IV. Power Battery Structural Design and Thermal Management Analysis
Xu Jun pointed out that batteries need to operate within a very suitable temperature range; excessively high or low temperatures will affect the battery's performance. Operating a battery in a high-temperature environment can cause it to overheat and lead to thermal runaway, which in severe cases can even cause the battery to explode. At very low temperatures, the amount of electricity the battery can release and charge is extremely limited, and under low-temperature conditions, the battery may experience internal short circuits, which can potentially lead to thermal runaway.
The purpose of thermal management is to ensure battery safety and enable the battery to perform better. The main functions of thermal management include:
(1) Effective heat exchange is performed when the battery temperature is too high to prevent thermal runaway accidents;
(2) Preheat the battery when the temperature is low to ensure charging and discharging performance;
(3) Reduce temperature differences within the battery pack and suppress the formation of localized hot spots. Therefore, battery thermal management is of great significance for improving vehicle performance.

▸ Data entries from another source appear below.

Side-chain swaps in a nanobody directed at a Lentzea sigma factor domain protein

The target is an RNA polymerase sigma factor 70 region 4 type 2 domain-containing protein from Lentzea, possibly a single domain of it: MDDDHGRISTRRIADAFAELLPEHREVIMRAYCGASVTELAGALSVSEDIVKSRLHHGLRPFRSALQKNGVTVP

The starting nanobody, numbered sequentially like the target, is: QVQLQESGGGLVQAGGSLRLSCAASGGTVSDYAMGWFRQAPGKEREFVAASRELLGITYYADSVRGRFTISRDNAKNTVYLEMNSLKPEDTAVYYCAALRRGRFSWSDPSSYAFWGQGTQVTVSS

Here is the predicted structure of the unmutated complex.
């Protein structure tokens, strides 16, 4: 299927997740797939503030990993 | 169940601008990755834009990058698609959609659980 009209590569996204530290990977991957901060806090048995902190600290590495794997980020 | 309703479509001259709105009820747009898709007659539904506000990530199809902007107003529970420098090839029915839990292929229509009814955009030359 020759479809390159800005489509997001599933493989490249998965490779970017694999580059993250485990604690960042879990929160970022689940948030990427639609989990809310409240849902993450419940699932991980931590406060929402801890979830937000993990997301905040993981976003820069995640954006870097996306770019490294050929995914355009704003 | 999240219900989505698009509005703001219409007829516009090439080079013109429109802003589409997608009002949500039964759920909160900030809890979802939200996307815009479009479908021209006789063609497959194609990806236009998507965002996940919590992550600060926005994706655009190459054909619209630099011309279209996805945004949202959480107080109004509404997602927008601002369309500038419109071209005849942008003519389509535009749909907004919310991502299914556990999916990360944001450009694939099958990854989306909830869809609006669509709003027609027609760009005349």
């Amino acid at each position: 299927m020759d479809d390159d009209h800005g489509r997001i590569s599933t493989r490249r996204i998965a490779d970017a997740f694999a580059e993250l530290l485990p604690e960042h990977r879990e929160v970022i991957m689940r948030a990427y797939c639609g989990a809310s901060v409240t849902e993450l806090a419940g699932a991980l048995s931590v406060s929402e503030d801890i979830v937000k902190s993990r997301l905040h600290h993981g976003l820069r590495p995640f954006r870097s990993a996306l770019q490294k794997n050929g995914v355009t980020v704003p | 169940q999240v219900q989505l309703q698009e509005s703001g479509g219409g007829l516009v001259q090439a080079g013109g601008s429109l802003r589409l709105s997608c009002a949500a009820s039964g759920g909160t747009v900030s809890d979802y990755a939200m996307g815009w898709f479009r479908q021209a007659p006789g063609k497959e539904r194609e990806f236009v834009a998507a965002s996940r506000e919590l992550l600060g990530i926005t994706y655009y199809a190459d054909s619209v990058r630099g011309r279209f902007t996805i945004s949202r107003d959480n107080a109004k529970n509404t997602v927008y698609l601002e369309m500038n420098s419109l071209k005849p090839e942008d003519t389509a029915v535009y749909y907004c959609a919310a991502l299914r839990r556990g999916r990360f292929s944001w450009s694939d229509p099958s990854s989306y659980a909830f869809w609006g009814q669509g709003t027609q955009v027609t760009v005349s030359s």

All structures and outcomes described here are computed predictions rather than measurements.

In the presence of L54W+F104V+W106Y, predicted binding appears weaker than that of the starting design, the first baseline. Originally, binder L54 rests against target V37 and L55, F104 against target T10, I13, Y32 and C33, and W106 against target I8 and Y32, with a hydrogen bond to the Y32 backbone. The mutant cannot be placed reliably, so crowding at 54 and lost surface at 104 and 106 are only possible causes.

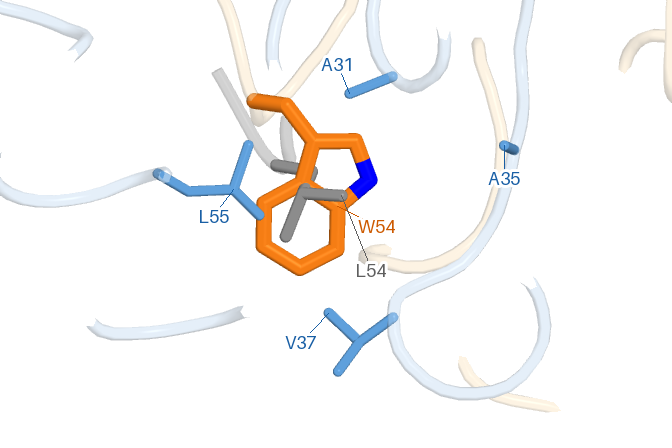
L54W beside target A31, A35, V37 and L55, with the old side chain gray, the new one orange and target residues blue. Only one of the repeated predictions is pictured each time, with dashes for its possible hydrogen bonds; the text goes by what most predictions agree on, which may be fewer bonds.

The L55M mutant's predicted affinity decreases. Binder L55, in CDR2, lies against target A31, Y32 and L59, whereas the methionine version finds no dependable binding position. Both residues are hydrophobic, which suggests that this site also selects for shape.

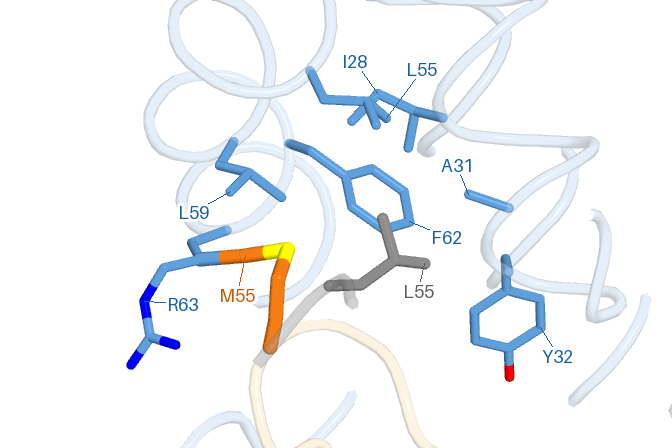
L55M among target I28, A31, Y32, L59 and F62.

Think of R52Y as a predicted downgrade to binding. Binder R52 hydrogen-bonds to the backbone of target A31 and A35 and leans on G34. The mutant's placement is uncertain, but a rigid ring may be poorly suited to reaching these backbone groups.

Battery thermal management methods include air cooling, liquid cooling, phase change materials, and heat pipes. Xu Jun frankly stated that with substantial subsidies for new energy vehicles, many power batteries on the market currently lack thermal management. He believes that after subsidies are phased out, everyone will let their products speak for themselves; whoever has better technology will gain a larger market share, and the higher the actual user acceptance of their product will be.
Air cooling, also known as air cooling, uses air as the cooling medium. Xu Jun stated that the Prius air cooling system is currently quite well-known in this field, while some domestic manufacturers' so-called air cooling simply involves adding a few fans, and the effect is not particularly good.
Liquid cooling is gradually gaining acceptance in China, and more and more manufacturers are launching products that use liquid cooling.
Phase change material (PCM) cooling involves directly immersing the battery pack in PCM, or using a jacketed structure where a ring-shaped PCM is wrapped around a single cell to form a slightly larger single cell, which is then assembled into a battery pack. During battery discharge, the system stores heat in the PCM as latent heat of phase change, thereby absorbing the heat released by the battery and rapidly reducing its temperature.
Heat pipe cooling uses a sealed hollow tube structure and utilizes evaporation phase change for heat transfer. The main advantage of heat pipe cooling is its ability to instantly transfer heat from one side to the other. According to Xu Jun, heat pipes are already used in consumer electronics, but their application in electric vehicle battery management systems is still relatively limited.
Battery thermal management includes not only cooling but also low-temperature heating. Low-temperature heating methods include external heating and internal heating. External heating methods include air/liquid heating, membrane heating, and other heating methods, while internal heating methods include AC heating and internal self-heating.